Last, but not least, my hometown should have prepared me for the weather here given the city’s infamous appellation of ‘it always rains in Manchester’. But the inclement Burmese rainy season gets you down both literally, as with complete sobriety and much inelegance I’ve fallen flat on my back twice now because of my instability on slippery surfaces, as well as metaphorically, because we’re all a bit down-hearted as despite umbrellas and waterproofs we get hose-piped down with a significant part of the Indian ocean daily (Picture 6). However, the knowledge that it will end in 6-8 weeks and be followed by relentless sun gives a definite boost to collective morale. Upping this a level to a more relevant issue amongst the Burmese, suicide is not uncommon amongst the populace, most being farmers with small holdings who in their attempt to escape the debt cycle are preyed on by loan sharks with exorbitant interest rate demands. Burdened with crushing debt, often suicide is seen as a way of escaping an inextricable situation, no different than anywhere else in the world. But, depression is now being recognised as an important illness and not family embarrassment to be hidden and men are more open about their feelings which can only be good.

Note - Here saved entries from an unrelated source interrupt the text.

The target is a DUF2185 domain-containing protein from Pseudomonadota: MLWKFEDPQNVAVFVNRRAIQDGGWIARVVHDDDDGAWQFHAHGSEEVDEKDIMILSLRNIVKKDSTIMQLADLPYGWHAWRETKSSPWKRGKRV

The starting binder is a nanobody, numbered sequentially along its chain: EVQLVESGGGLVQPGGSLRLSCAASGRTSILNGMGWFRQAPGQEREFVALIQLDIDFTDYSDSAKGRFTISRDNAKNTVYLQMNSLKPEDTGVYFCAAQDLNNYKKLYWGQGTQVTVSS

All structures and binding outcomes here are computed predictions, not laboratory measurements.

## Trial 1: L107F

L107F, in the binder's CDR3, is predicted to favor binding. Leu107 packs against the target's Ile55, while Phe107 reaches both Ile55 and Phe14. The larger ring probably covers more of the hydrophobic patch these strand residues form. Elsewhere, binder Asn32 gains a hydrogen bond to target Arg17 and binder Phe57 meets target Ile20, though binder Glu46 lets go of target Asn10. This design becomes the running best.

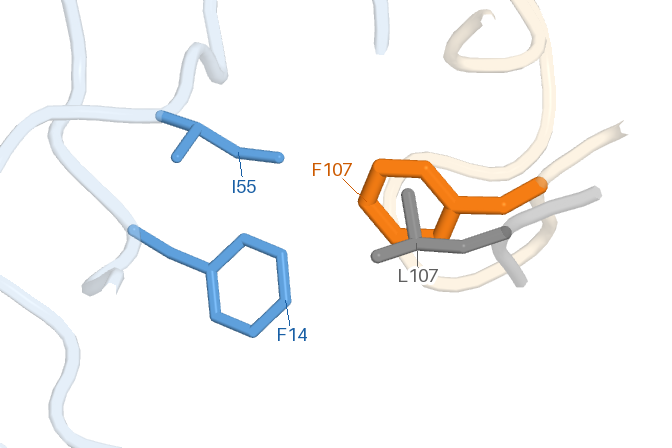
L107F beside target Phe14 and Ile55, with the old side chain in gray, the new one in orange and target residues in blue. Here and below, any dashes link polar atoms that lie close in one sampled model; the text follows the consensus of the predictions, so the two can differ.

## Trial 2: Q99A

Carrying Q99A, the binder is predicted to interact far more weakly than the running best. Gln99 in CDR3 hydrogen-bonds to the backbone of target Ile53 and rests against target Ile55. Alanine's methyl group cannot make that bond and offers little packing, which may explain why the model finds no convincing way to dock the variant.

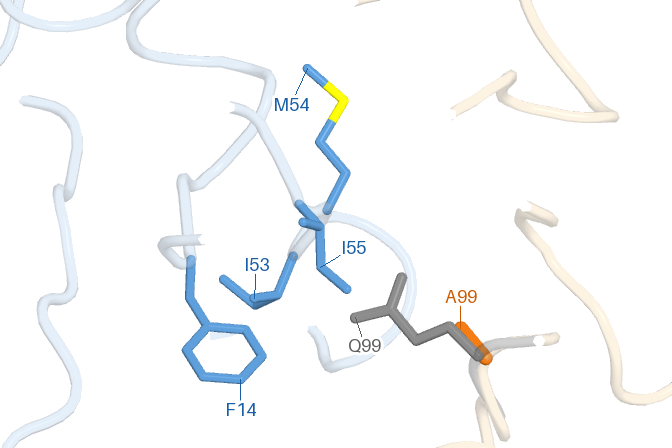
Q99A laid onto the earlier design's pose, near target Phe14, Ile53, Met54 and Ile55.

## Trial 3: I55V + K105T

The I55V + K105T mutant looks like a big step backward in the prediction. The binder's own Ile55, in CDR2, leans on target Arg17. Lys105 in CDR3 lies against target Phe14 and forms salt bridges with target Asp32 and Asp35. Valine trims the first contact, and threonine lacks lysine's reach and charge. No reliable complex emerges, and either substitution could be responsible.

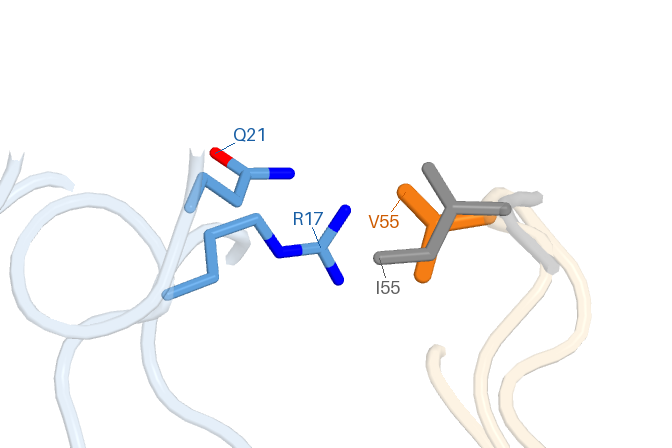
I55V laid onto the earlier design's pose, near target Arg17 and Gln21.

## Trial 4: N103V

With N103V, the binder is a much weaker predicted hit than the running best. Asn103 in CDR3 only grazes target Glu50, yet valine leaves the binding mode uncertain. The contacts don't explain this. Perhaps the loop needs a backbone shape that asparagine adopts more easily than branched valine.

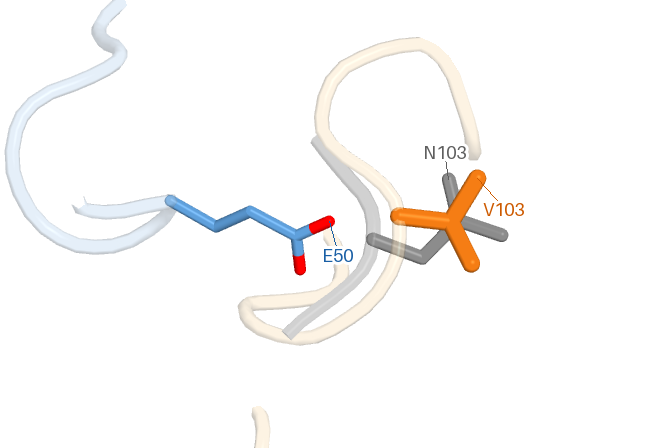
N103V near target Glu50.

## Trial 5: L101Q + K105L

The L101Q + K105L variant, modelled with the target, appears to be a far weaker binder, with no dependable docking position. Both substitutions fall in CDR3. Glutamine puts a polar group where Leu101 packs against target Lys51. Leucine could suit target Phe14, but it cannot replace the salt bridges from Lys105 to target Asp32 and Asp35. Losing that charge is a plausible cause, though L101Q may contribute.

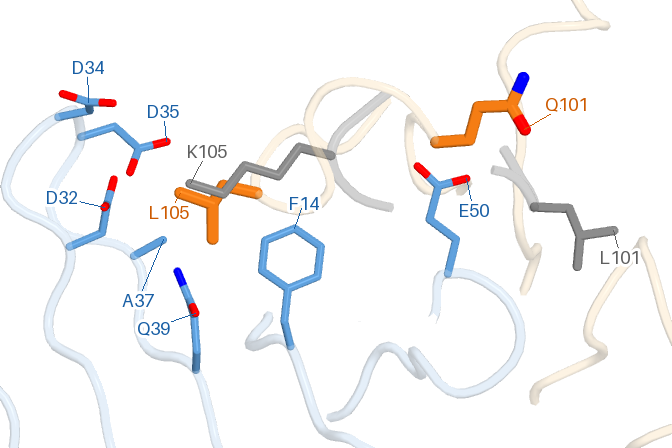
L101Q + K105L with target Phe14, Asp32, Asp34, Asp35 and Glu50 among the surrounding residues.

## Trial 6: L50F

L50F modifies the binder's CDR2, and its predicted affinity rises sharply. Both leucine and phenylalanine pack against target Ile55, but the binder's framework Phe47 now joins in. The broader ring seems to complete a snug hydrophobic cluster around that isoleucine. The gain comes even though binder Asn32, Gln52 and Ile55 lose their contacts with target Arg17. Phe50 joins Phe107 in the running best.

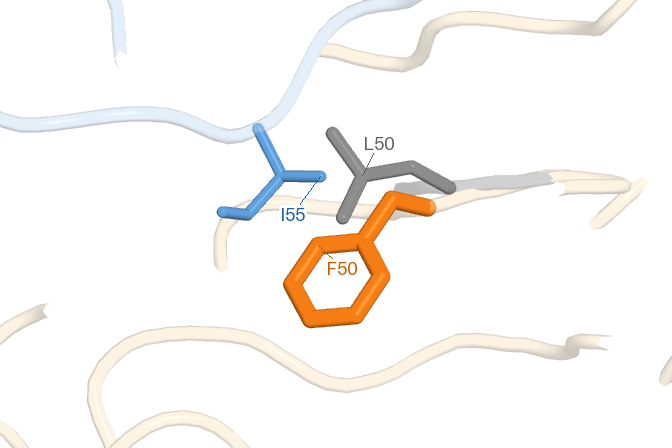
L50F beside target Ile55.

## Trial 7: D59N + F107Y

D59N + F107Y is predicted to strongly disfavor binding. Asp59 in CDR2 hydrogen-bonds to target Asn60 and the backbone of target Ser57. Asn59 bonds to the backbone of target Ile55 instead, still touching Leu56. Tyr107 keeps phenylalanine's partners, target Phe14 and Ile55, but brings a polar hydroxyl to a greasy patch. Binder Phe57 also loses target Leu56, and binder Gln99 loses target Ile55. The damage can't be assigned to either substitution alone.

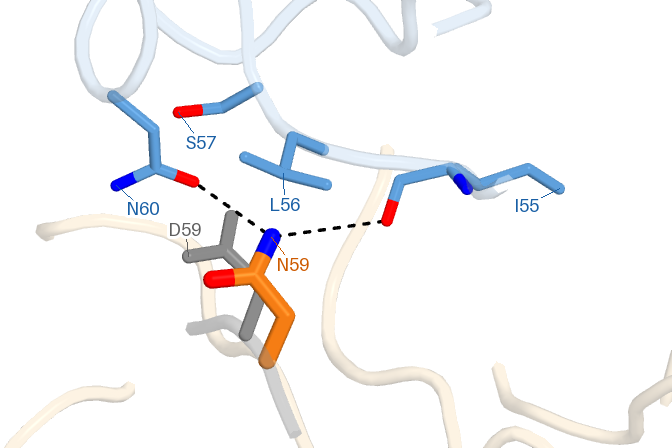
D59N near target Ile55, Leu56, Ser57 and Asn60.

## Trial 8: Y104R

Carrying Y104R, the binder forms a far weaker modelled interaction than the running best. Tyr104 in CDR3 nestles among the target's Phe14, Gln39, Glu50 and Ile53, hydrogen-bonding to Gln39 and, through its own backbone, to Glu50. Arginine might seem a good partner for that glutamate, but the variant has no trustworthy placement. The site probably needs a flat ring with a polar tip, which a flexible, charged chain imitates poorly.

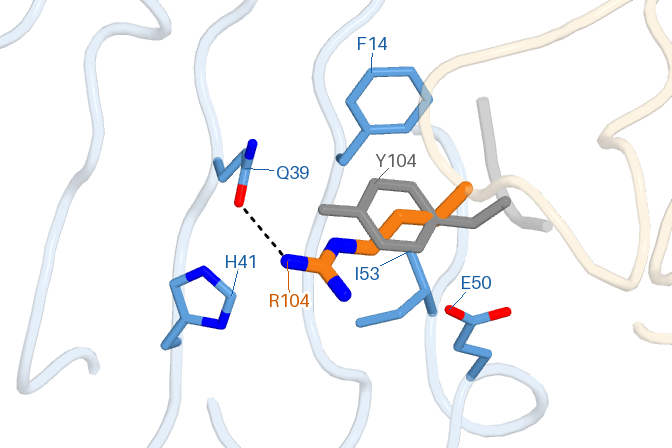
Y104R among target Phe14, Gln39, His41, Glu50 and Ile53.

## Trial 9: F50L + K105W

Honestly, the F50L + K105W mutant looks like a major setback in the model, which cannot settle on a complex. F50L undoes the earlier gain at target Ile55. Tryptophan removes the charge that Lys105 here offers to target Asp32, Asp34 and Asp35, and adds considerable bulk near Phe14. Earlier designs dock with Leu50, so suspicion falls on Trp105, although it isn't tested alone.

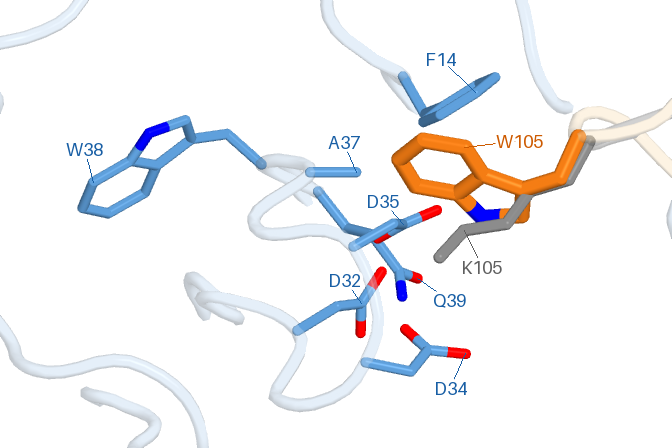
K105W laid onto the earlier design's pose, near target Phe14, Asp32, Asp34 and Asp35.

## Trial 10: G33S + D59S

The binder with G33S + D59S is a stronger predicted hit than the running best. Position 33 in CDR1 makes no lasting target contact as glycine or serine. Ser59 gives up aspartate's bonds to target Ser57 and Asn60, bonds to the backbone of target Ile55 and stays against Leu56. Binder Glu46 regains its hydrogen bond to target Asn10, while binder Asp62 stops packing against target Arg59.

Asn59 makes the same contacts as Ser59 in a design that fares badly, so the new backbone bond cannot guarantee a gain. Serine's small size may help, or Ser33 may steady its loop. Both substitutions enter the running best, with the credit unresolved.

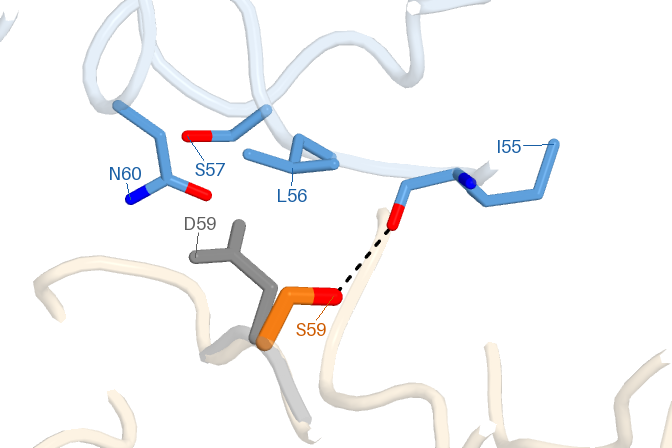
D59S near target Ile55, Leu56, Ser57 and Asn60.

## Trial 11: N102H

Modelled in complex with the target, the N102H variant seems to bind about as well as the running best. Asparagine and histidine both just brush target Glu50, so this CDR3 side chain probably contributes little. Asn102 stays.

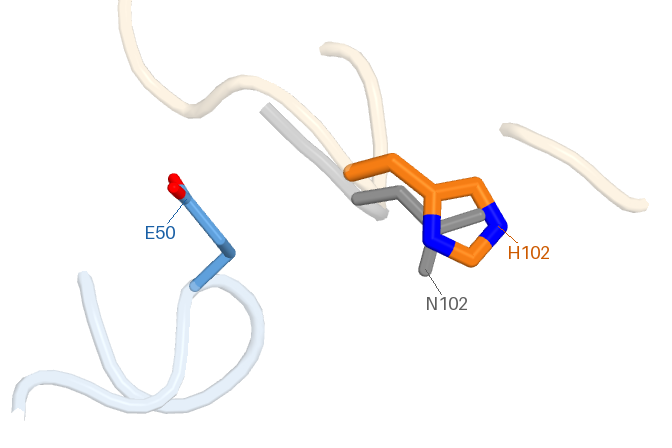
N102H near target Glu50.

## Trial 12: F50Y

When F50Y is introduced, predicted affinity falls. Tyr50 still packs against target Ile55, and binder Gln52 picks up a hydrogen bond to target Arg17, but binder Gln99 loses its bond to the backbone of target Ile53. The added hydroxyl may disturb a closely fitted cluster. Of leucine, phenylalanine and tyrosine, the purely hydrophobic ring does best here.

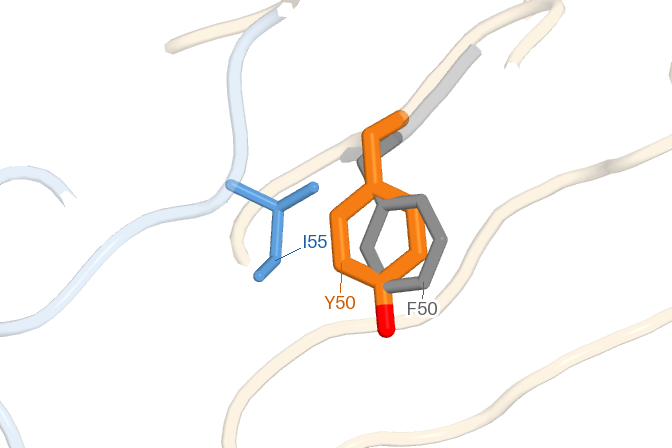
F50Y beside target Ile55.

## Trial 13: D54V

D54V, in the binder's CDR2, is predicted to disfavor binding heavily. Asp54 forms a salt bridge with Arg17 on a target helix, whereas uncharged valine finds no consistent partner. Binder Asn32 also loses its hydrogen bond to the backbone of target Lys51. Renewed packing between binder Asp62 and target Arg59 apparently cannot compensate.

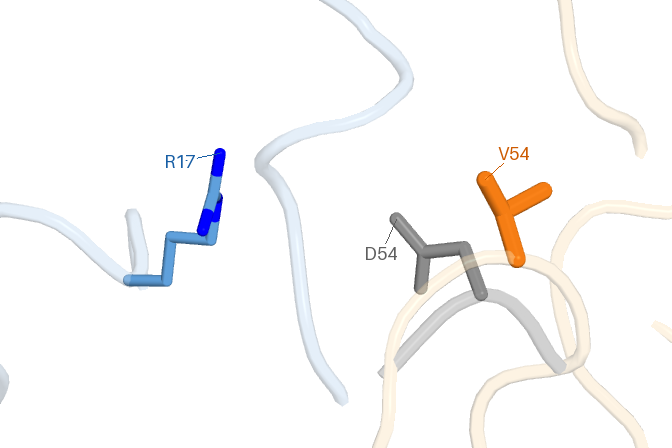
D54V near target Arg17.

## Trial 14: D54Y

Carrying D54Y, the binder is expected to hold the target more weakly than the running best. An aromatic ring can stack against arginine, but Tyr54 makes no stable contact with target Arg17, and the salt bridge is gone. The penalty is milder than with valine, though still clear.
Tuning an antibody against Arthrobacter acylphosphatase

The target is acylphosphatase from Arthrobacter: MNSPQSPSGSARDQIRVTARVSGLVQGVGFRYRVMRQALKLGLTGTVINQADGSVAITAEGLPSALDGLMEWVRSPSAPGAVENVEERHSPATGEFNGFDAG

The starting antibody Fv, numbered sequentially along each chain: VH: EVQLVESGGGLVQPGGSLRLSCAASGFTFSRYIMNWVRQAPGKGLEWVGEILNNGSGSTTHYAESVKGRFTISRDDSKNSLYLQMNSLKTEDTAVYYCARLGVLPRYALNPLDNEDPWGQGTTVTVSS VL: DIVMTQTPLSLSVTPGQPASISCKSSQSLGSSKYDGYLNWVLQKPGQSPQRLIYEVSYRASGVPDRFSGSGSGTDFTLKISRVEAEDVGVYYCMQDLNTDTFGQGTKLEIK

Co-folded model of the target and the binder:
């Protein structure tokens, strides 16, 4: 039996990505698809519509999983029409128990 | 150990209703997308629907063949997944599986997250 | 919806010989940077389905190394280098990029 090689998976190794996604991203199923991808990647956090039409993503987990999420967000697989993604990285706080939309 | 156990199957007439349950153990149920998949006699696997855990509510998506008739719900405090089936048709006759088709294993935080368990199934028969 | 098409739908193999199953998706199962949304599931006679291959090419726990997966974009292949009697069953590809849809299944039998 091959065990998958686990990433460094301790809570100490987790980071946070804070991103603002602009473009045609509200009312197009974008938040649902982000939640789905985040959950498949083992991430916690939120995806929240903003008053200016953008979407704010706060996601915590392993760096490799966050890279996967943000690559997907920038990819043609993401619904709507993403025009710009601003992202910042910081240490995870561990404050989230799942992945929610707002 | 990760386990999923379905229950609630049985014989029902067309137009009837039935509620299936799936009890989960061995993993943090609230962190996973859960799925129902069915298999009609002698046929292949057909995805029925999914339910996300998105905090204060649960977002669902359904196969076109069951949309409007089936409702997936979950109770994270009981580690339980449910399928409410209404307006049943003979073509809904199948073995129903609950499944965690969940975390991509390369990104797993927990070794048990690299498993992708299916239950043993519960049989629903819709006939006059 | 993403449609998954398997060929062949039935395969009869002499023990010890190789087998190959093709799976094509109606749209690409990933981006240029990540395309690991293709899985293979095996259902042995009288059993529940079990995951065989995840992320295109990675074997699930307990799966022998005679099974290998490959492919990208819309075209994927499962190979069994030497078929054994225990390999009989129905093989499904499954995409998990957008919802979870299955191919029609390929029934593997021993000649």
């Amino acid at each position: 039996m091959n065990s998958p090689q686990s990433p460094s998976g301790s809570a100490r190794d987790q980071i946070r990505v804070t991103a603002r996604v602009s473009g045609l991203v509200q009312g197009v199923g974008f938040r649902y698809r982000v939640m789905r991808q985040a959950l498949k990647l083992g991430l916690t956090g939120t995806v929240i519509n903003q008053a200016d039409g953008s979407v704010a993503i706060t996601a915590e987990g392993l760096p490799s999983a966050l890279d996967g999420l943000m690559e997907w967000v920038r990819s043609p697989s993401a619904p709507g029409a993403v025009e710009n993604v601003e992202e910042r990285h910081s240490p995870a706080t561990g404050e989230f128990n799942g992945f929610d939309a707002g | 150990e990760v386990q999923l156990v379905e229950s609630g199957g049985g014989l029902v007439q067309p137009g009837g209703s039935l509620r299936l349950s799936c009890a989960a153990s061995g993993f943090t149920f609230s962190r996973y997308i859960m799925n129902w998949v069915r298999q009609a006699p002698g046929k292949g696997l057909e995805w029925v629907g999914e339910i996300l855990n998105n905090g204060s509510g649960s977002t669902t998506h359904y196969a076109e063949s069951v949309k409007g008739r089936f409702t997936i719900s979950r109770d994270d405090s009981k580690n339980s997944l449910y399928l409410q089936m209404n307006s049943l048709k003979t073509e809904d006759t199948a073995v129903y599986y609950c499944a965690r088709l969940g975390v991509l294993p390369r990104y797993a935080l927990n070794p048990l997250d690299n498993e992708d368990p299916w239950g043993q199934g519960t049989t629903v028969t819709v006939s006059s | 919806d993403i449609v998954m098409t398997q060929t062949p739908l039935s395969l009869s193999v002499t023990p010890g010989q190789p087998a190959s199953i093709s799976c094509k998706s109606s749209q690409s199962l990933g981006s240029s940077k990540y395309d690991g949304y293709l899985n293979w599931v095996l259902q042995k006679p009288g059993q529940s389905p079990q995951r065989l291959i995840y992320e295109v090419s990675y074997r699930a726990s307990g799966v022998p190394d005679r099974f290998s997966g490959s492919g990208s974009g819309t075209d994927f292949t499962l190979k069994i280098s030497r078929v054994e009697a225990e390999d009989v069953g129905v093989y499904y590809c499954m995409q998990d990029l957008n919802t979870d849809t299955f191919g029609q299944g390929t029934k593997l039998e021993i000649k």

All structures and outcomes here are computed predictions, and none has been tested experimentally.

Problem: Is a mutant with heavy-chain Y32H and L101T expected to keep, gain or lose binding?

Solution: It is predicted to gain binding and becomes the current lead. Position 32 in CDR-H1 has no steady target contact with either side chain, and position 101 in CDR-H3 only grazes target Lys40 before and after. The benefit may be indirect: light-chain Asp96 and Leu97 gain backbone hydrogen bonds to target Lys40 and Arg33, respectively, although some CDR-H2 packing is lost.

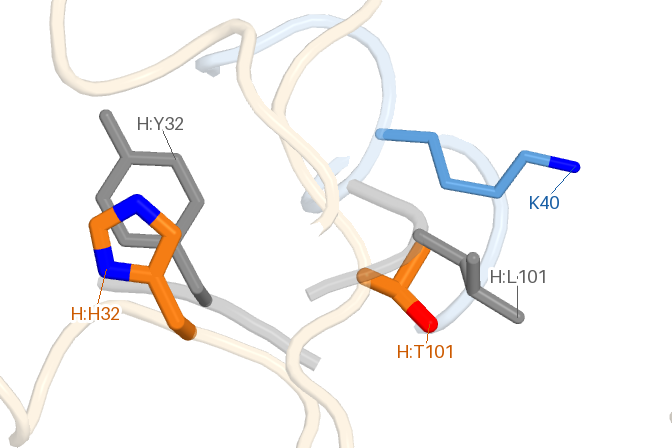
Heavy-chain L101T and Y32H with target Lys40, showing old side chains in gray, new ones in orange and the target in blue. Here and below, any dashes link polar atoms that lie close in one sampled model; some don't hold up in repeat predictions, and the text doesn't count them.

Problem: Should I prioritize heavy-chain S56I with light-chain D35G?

Interestingly, Buddhist devotees believe that if one commits suicide, he or she will commit suicide again for the next 500 lives: a definite further disincentive if one needed one.
And I will finish this blog as I hear the rain stepping up its intensity outside with a memory from my teenage years; Jose Feliciano’s song which launched his career: ‘Listen to the pouring rain, listen to it pour; and with every drop of rain, you know I love you more’ – pity about the last line.